We are living in an age of over-scheduled kids who have every moment of their day planned out for them by other people. We held off from organized sports for a while, and by a while I mean until my oldest had already done half a year of Kindergarten. Somehow by today's standards that is considered a lifetime. We allow him to do one sport per season now, and only if he says he wants to do it. We started to feel like the odd parents who were not running around from field to field on our weekends but now that we are doing it we are not so sure we care if we are the odd ones. When we were kids we did activities, but my parents dropped us off and picked us up an hour later. Practices can run two hours now and parents don't just drop and go. No sir. You sit there and watch so that you know what to work on when you get home with little Johnny. It's also just become the norm. It's how we as parents spend our weekends and when we don't have a full schedule we try to fill it with other stuff like playdates and trips to the zoo, a museum, a hike, a playground, or the Eiffel flipping tower. We think this makes us involved, good parents but I'm starting to think it is going to come back around and bite us right in our sports watching behinds.

Sure, sports and other extracurricular activities teach children discipline and balance, but what about teaching them how to navigate the world? If we are a generation of parents who spend every moment with our children, filling their memories with constant entertainment and activities all while navigating the unknown FOR them, how can we expect them to go out into the great big world one day and survive without us? Forget the world how can we expect them to do something like head off to college or go out looking for their first job?

Sadly, I think the answer is that a lot of them won't be able to do it. Don't misinterpret my concern that we are smothering a whole generation of kids with me not wanting to be involved. I do. I love my kids more than anything. I love watching them learn new things and having fun at a soccer game or a baseball game. I do, but sometimes I feel sad that they are missing out on a real childhood, the innocence of it all. The best parts of childhood are the unscheduled moments that happen. Those moments of digging in the dirt in the yard, or making a funny skit with a friend, or playing freeze tag until dusk on a summer night, these are the things I want so badly for my boys. I want them to walk a couple blocks to a friend's house and feel a sense of security and freedom all at once. I want them to discover that they are able to navigate things without our help all of the time.

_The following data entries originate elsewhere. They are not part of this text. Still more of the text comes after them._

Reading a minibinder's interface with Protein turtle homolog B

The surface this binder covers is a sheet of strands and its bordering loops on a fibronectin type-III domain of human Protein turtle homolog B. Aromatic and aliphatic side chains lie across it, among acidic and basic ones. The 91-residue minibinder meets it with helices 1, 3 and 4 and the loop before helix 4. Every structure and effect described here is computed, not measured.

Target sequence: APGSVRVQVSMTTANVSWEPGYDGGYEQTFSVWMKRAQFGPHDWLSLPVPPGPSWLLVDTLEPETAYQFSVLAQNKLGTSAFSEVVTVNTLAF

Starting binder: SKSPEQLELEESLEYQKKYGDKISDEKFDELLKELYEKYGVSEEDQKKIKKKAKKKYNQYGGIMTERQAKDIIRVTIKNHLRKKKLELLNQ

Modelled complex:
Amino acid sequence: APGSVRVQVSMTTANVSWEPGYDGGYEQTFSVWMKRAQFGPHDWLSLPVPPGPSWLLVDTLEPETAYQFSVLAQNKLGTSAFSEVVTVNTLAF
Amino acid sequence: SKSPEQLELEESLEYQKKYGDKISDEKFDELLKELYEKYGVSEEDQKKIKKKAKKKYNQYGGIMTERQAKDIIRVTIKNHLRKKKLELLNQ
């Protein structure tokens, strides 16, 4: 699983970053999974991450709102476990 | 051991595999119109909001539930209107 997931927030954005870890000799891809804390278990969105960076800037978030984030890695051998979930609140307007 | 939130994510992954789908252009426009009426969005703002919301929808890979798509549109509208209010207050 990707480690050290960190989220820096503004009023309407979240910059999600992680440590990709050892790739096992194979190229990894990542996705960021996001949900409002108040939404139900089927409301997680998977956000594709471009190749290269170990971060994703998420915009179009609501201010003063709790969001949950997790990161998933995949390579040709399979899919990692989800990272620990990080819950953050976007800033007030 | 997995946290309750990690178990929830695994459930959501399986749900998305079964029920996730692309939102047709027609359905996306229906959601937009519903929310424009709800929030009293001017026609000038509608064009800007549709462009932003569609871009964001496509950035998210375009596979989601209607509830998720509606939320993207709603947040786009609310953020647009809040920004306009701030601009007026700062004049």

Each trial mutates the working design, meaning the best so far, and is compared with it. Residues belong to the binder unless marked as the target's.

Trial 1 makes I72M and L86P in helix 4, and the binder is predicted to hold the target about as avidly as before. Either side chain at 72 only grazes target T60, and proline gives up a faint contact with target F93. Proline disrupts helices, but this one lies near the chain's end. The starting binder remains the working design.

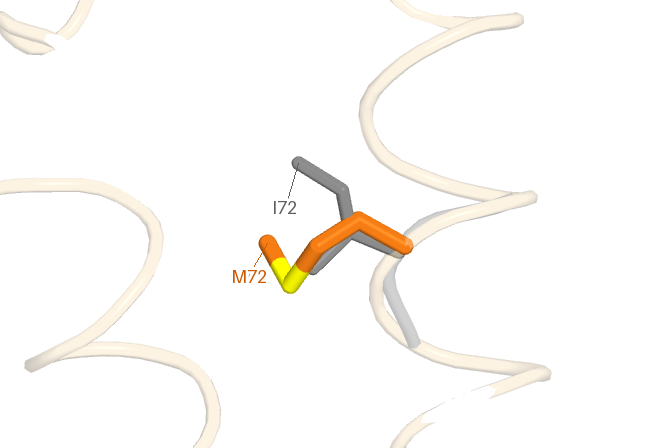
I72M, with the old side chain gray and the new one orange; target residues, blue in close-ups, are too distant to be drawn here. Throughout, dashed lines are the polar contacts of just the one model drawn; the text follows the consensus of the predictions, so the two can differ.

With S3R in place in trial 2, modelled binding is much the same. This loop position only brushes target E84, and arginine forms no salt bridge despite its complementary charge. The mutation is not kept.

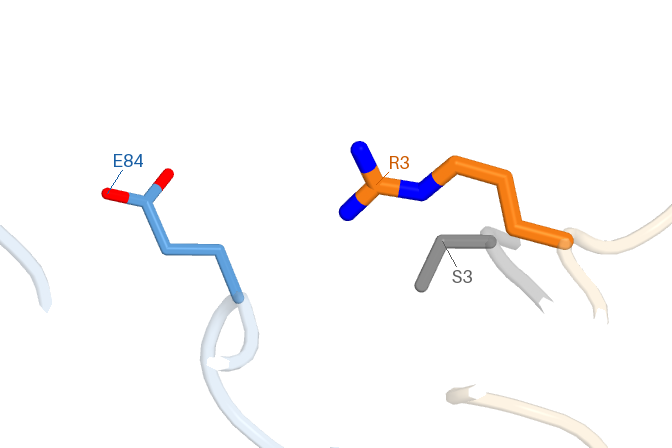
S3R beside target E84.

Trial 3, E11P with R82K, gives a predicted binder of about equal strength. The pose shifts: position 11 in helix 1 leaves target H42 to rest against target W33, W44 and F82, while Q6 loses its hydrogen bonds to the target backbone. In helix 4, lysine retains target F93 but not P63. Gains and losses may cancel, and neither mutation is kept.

I want them to make a bad decision once in a while so that they know when they make a good one. I want them to find a frog in a stream, ride bikes and stay out long enough to hear the crickets calling them home. I'm starting to realize that I need to pop the bubble and allow my children to walk out in the big wide world without me. I will most likely be hiding behind a tree watching them for the first few times but I know in my gut that allowing them to discover a little bit of the world around them will help them when they eventually go out into it all on their own one day. It turns out that my hopes for the future have turned into a longing for the past.